The London Medical Imaging & Artificial Intelligence Centre for Value Based Healthcare uses a huge trove of de-identified patient data held by the NHS, including medical images and patient clinical pathway data, to train sophisticated AI learning algorithms. These algorithms are used to create new tools for faster diagnosis, personalized therapies, and more effective screening.
Since the outbreak of the COVID-19 pandemic, the AI Centre has devoted much of its resources to the fight against the novel coronavirus. It recently contributed an AI diagnostic tool that found that the loss of the sense of taste and smell is a stronger predictor of COVID-19 infection than fever, which resulted in the UK government amending its official advice on suspected infections.
Run:AI ensures that the AI Centre's data scientists can get the full use out of their hardware, guaranteeing that graphics processing unit resources are efficiently and elastically allocated to teams that need them. This enables the AI Centre to run more experiments and to speed up time to results, while providing cross-team visibility into how their hardware is being used.

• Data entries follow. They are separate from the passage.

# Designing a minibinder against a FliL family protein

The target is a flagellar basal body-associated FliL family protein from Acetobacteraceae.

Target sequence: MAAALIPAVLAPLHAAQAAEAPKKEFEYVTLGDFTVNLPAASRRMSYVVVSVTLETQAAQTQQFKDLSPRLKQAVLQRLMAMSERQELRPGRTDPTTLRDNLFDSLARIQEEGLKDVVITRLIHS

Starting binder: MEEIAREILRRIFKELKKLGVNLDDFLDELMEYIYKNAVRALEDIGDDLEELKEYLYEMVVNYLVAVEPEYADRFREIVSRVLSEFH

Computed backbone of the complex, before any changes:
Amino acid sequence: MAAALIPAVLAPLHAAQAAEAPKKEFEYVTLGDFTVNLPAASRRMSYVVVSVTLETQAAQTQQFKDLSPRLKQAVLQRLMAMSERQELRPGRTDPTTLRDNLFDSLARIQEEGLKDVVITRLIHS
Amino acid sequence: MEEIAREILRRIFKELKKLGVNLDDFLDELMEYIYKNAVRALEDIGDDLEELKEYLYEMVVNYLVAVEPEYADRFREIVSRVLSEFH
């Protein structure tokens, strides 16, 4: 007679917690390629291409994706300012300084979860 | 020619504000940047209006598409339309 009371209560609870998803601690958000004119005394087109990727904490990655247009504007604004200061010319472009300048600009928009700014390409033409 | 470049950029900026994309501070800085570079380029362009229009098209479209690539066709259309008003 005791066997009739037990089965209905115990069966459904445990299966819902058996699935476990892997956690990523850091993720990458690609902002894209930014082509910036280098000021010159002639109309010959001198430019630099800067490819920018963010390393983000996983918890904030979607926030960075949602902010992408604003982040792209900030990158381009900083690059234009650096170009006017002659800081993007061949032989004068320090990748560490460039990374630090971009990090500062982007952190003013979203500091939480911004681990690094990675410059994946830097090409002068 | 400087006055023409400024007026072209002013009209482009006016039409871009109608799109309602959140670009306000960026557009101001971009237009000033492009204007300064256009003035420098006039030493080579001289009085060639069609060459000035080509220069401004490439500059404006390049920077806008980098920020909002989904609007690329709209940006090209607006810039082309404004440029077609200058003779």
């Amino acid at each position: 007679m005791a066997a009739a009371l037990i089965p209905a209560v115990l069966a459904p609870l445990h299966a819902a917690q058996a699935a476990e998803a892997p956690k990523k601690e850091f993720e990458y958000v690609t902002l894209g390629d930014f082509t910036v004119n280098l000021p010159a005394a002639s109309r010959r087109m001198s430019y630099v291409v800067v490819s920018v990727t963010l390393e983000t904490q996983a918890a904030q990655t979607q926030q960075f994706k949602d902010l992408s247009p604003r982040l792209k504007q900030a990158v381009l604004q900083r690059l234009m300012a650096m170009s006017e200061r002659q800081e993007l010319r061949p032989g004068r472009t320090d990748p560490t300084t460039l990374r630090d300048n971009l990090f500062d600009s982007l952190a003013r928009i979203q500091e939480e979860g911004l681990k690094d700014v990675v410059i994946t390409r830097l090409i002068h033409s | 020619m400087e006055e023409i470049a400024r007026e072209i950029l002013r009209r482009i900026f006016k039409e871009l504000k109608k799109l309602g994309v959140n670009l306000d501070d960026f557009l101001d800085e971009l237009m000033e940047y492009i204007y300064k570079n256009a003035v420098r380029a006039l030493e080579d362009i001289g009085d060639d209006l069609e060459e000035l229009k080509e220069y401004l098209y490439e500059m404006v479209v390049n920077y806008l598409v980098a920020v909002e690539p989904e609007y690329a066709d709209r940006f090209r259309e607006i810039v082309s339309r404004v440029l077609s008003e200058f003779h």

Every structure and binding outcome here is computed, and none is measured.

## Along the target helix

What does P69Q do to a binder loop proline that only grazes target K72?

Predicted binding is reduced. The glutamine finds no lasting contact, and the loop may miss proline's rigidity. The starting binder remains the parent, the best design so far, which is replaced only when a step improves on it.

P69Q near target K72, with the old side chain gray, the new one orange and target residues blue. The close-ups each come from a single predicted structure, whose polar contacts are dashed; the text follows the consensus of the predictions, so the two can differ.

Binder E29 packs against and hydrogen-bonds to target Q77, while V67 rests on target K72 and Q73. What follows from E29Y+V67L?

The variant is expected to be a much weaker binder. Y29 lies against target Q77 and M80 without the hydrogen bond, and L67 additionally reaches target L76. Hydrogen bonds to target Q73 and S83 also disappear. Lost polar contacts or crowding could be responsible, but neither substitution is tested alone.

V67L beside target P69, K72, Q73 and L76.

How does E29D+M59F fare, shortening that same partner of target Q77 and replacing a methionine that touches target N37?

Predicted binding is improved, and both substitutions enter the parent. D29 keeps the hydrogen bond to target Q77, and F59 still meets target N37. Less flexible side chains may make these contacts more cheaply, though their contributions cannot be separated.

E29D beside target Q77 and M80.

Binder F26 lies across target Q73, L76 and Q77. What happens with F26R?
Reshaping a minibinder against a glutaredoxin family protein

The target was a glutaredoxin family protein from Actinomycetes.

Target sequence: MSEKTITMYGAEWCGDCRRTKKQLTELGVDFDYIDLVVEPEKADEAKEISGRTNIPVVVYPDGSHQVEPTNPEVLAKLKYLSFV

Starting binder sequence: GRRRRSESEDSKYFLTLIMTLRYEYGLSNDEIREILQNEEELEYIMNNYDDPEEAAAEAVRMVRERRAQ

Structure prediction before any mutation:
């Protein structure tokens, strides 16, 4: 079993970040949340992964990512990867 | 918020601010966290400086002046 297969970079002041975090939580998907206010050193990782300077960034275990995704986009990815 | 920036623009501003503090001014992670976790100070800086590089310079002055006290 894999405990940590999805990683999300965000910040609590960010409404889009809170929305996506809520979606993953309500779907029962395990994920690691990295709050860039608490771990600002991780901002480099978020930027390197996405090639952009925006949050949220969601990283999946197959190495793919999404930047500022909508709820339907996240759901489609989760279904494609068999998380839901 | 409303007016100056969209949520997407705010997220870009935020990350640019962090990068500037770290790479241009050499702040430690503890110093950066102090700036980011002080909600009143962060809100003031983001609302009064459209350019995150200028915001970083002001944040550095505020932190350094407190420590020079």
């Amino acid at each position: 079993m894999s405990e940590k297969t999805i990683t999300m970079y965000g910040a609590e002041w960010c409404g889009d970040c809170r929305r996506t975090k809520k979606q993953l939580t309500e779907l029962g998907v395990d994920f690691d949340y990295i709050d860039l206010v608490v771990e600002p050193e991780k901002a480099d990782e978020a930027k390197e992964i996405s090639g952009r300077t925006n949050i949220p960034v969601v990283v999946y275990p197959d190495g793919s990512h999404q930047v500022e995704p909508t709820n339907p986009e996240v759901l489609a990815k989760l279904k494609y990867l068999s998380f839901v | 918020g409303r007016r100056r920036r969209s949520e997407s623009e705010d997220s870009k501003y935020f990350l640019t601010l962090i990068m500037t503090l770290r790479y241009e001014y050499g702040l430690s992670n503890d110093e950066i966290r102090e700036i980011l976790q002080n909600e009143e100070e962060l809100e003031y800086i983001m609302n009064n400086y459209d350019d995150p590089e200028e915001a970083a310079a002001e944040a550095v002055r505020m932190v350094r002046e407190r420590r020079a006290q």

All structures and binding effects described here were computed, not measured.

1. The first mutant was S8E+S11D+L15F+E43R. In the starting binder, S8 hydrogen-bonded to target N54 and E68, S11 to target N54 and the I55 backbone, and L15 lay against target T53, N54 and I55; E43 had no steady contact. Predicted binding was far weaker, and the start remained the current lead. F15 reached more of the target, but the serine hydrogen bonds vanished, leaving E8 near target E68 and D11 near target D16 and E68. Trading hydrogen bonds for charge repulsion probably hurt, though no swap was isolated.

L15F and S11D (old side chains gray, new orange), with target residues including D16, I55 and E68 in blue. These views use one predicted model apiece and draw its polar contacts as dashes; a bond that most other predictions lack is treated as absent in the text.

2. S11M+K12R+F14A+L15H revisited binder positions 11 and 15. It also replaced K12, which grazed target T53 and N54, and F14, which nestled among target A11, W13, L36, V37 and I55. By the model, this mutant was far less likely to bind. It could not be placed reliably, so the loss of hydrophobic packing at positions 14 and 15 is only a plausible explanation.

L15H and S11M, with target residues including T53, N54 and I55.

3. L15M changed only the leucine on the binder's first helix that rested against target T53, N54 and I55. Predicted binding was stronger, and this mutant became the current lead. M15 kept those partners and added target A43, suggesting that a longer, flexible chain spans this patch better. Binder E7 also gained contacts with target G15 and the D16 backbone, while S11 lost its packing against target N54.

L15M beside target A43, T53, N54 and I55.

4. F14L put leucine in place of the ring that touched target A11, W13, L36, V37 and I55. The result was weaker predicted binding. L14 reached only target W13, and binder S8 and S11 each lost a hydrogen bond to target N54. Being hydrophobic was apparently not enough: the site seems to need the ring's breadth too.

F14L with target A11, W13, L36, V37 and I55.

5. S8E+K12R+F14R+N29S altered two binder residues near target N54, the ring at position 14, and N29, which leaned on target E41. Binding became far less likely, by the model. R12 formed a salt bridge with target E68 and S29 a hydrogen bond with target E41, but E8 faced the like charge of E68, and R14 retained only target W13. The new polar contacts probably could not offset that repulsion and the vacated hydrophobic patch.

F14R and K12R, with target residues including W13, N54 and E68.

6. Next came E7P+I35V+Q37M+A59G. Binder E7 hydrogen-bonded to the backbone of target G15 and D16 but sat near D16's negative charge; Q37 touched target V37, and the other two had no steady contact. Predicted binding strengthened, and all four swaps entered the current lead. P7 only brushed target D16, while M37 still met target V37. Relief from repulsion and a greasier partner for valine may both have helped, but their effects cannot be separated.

"Healthcare is one of the most important and impactful uses of advanced AI, especially now as it can help save lives during the COVID-19 pandemic. We're proud to be working with the London AI Centre to help ensure their important research can get the best use out of their hardware, so they can run more experiments quickly and efficiently," said Omri Geller, CEO and co-founder of Run:AI.
Since installing Run:AI, the AI Centre has slashed the time taken to complete its experiments. The current average is just a day and a half, whereas a simulation of the AI Centre's exact infrastructure running without Run:AI showed an average of over 46 days per experiment - an improvement of 3000%. Over a 40-day period, the researchers ran more than 300 experiments after installing Run:AI compared to just 162 in a simulation of the same environment over the same time period. In addition, actual GPU utilization doubled in the months since Run:AI's platform has been in use.
"Our experiments can take days or minutes, using a trickle of computing power or a whole cluster," said Dr. M. Jorge Cardoso, Associate Professor & Senior Lecturer in AI at King's College London and CTO of the AI Centre. "With Run:AI we've seen great improvements in speed of experimentation and GPU hardware utilization. Reducing time to results ensures we can ask and answer more critical questions about people's health and lives."